To identify an outlier, first work out the interquartile range = Q3 – Q1. Then any values less than Q1-1.5IQR or larger than Q3+1.5IQR are outliers.

Outliers are removed from the data set and are not included in a five number summary.

Step 1. Calculate the IQR

There are 11 data values, so n = 11.

Q3 is located at the 3(n+1)/4 position. For n = 11, this is at the 9th position. Therefore Q3 = 21.

Q1 is located at the (n+1)/4 position. For n = 11, this is at the 3rd position.

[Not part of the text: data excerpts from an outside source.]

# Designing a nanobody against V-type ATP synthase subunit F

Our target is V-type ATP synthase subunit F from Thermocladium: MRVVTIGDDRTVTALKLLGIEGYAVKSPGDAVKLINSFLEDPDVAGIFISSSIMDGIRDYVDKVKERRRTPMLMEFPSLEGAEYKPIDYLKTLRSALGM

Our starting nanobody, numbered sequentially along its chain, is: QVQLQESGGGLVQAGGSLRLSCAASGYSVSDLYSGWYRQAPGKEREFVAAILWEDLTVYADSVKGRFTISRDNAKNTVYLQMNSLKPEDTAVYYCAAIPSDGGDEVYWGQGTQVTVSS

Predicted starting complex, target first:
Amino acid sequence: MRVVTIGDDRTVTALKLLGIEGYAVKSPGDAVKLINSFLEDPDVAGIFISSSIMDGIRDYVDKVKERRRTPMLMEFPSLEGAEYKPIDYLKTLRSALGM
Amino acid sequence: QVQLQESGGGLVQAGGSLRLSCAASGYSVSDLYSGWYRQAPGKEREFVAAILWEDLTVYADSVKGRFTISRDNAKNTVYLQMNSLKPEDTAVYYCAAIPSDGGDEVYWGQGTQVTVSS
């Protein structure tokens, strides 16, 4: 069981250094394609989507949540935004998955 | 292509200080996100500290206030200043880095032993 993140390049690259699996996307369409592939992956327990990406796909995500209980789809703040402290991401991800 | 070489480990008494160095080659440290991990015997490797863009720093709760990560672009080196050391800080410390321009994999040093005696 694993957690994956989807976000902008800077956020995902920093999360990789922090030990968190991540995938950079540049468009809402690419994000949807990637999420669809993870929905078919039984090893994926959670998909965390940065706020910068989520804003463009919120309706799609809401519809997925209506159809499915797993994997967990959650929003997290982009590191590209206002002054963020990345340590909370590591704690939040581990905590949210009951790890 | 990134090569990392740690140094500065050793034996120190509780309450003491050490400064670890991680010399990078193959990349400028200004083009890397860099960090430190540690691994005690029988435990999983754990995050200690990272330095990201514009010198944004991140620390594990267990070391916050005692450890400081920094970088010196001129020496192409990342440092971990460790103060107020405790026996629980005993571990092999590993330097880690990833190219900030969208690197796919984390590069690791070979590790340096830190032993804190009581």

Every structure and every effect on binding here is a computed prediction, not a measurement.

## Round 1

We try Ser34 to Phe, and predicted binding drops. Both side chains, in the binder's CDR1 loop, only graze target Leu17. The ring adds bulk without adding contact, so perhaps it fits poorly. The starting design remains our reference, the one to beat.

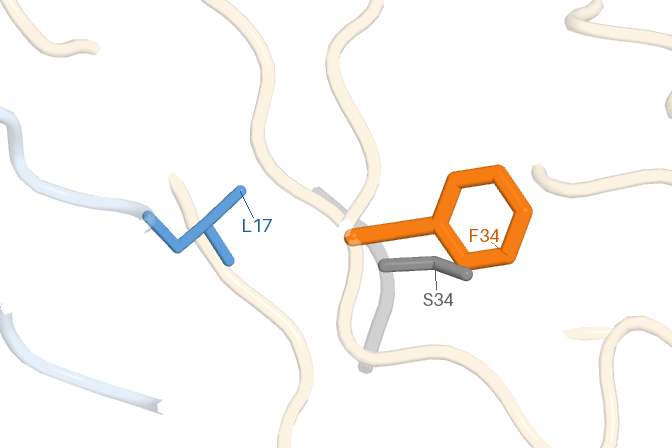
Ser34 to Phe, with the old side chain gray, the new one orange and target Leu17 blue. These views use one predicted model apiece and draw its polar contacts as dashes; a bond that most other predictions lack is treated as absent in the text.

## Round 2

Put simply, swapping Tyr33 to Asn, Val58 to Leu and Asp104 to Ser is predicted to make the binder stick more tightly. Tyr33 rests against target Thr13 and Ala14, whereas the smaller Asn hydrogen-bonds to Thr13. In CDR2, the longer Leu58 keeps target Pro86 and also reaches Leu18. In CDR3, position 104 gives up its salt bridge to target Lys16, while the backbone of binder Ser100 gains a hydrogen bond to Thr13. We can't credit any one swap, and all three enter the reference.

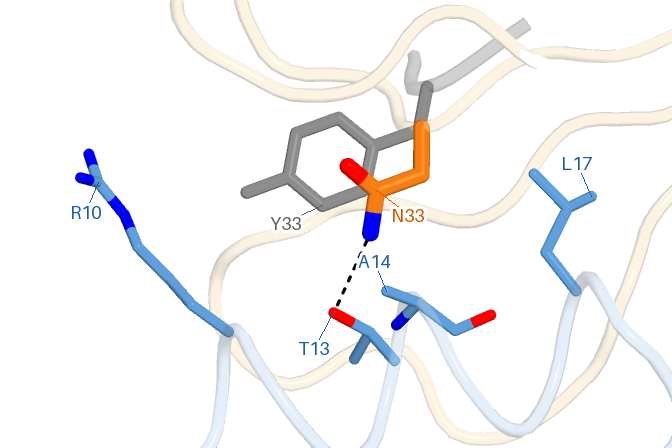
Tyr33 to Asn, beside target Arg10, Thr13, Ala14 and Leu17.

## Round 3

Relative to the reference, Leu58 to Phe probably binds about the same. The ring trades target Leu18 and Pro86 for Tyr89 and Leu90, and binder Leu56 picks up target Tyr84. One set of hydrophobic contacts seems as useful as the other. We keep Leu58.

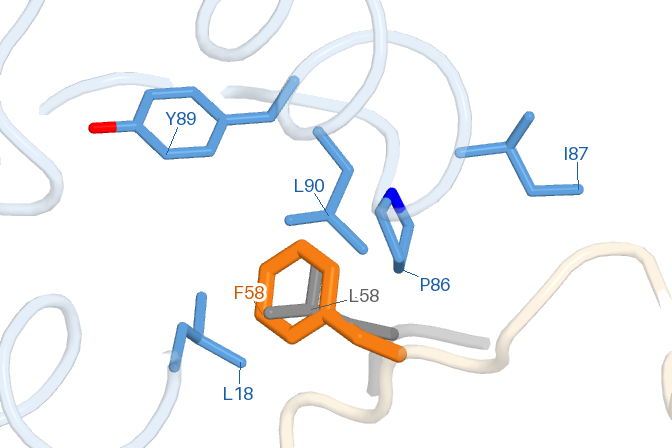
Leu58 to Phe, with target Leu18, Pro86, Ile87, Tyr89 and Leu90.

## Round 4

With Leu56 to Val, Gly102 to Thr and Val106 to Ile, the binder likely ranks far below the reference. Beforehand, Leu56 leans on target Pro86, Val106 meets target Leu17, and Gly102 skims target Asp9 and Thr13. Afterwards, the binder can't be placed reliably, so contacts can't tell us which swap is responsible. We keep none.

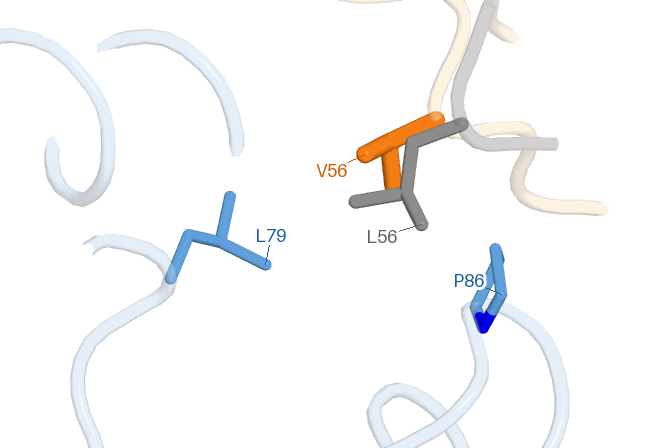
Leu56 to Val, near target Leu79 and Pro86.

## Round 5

Therefore Q1 = 18.

Therefore IQR = 21 – 18. The interquartile range = 3.

Step 2. Work out the lower and upper bounds for outliers

The lower bound for identifying outliers is Q1-1.5IQR.

With Q1 = 18 and IQR = 3, the lower bound for outliers is 18-1.5×3. This equals 13.5.

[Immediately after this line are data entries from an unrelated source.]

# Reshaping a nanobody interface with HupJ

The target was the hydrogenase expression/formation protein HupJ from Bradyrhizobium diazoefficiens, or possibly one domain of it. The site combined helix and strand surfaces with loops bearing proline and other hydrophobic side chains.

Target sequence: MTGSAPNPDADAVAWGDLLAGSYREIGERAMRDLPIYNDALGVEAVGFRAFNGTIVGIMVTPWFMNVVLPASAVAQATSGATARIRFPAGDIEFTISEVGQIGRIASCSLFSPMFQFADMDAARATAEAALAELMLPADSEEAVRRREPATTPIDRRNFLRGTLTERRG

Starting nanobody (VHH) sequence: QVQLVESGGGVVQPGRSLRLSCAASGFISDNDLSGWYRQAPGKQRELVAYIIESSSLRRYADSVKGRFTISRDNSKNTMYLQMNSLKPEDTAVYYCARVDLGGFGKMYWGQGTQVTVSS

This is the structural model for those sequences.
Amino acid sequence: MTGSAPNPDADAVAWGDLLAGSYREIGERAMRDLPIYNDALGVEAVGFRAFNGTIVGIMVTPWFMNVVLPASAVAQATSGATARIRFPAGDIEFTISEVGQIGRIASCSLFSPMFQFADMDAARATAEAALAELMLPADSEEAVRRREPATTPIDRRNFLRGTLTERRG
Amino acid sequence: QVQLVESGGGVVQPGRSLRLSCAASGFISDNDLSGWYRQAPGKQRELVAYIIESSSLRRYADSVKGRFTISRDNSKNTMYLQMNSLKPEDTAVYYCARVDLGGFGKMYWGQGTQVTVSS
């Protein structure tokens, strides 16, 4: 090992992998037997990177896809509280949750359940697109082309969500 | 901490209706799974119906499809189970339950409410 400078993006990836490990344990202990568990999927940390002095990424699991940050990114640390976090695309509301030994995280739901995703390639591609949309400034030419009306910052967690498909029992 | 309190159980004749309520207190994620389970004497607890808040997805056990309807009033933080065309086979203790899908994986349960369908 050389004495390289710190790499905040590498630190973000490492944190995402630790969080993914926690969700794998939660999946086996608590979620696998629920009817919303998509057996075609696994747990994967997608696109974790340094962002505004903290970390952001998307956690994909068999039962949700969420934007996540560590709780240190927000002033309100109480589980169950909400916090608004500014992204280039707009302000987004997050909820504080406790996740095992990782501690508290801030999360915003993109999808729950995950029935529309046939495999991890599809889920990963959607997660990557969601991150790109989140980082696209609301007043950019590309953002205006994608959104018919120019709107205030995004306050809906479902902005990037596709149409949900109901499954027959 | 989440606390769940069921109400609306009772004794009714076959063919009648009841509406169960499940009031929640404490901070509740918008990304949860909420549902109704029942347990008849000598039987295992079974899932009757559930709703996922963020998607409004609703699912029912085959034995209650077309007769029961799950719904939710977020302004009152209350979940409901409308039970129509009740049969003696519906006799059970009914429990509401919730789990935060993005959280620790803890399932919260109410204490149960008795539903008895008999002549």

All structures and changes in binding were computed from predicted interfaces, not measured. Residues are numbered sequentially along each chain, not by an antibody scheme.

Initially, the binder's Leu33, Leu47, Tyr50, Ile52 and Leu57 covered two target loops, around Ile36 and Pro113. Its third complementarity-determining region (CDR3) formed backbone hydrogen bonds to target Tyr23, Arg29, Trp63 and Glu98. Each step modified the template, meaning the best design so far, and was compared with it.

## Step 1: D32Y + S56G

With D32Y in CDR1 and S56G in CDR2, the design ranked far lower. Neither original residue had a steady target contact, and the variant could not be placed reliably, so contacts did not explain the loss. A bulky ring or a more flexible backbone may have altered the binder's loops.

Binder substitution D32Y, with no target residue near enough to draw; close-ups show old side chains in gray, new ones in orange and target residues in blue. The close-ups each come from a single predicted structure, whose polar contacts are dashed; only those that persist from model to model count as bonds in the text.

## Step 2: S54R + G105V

The upper bound for identifying outliers is Q3+1.5IQR.

With Q3 = 21 and IQR = 3, the upper bound for outliers is 21+1.5×3. This equals 25.5.

Therefore any values less than 13.5 or larger than 25.5 are outliers.

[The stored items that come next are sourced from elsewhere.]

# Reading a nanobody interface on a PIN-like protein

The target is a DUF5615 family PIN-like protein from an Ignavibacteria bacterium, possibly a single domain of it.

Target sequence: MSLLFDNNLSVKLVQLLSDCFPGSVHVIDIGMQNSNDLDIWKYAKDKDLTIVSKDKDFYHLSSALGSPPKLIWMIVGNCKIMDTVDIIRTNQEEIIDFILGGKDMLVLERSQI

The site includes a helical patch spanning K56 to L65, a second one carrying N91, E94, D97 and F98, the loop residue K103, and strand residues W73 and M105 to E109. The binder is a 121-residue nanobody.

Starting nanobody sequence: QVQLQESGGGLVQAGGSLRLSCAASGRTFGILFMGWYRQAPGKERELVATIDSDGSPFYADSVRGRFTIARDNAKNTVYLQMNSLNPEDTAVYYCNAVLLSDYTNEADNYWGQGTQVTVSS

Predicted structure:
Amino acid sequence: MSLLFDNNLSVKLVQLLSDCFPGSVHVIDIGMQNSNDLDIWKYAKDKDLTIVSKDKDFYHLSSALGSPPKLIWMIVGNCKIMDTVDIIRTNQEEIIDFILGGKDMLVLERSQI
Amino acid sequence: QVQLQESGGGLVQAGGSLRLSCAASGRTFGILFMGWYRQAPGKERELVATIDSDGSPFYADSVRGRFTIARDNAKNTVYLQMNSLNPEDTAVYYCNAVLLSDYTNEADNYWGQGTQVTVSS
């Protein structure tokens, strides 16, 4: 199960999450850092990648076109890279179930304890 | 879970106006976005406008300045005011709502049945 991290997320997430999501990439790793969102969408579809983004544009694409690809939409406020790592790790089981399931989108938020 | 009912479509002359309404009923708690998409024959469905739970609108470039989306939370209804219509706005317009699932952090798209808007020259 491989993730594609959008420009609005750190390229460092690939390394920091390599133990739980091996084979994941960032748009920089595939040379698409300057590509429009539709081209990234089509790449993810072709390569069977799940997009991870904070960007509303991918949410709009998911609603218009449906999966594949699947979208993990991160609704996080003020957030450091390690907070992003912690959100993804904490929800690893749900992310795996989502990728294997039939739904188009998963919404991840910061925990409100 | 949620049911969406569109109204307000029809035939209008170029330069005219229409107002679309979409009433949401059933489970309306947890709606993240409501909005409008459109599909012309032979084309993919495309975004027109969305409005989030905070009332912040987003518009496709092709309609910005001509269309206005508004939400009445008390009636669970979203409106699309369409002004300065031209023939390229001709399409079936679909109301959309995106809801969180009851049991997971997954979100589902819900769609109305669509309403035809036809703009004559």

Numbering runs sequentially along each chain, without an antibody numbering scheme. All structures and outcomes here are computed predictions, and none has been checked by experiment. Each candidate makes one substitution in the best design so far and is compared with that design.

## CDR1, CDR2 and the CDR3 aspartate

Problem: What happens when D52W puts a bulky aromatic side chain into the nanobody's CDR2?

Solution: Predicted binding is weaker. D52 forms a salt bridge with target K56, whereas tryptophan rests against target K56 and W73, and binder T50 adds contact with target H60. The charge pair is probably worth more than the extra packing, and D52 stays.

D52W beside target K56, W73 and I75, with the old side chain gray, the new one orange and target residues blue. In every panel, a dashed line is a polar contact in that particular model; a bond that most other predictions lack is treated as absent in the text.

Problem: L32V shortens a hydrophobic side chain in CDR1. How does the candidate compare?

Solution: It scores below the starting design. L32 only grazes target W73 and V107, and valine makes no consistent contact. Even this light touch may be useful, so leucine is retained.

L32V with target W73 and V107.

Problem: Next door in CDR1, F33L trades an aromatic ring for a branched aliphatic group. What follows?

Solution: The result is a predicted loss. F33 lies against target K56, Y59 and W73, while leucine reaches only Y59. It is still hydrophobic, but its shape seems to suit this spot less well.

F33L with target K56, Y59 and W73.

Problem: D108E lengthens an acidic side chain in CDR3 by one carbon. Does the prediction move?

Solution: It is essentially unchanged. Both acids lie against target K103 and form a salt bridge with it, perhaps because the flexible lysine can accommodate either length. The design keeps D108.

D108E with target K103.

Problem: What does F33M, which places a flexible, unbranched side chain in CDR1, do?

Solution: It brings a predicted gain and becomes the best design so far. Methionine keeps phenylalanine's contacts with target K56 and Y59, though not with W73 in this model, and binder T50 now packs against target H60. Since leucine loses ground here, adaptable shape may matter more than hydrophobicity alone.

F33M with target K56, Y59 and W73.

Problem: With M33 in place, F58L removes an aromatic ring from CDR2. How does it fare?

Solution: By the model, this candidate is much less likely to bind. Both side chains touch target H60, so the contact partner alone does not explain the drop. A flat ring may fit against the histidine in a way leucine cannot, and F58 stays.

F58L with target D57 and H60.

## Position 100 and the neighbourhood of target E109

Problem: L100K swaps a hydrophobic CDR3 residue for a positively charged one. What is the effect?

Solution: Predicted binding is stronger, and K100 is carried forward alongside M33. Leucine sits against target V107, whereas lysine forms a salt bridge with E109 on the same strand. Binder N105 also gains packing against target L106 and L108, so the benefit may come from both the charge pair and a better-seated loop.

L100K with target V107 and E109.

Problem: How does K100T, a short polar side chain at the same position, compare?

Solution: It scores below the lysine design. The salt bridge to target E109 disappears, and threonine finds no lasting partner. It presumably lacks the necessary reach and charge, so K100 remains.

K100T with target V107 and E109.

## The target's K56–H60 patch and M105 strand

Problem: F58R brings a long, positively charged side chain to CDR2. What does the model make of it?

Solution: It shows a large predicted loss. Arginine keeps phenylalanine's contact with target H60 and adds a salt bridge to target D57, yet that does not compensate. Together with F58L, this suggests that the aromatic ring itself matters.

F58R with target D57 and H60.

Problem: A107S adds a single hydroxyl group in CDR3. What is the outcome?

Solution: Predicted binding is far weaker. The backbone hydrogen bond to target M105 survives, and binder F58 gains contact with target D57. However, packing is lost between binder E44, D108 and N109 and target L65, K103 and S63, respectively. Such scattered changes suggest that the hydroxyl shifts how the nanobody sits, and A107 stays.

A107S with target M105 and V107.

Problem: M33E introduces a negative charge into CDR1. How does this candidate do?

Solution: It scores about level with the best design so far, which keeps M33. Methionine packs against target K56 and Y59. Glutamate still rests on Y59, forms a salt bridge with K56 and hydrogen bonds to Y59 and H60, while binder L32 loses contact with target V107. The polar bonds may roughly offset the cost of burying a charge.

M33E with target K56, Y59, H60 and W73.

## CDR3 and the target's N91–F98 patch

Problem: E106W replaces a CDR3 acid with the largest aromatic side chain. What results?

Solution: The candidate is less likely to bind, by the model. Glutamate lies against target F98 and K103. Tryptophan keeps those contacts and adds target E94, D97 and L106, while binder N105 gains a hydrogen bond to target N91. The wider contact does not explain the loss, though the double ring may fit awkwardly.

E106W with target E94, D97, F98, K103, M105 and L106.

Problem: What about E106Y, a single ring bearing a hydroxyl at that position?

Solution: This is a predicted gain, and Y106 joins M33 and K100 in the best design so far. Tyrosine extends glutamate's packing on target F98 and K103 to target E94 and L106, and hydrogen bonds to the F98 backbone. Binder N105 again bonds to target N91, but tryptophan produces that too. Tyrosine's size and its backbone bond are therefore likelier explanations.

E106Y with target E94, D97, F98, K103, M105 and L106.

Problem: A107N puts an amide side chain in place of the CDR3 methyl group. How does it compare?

Therefore the values of 4 and 30 are both outliers. They are removed from our data.

Outliers are not included in the 5 number summary. However, on a box plot, outliers can be represented by marking their position with a point. These points will be shown plotted at the location of the outlier value, which is outside of the whiskers on the box plot.

In this example, we can see points plotted at 4 and 30 respectively.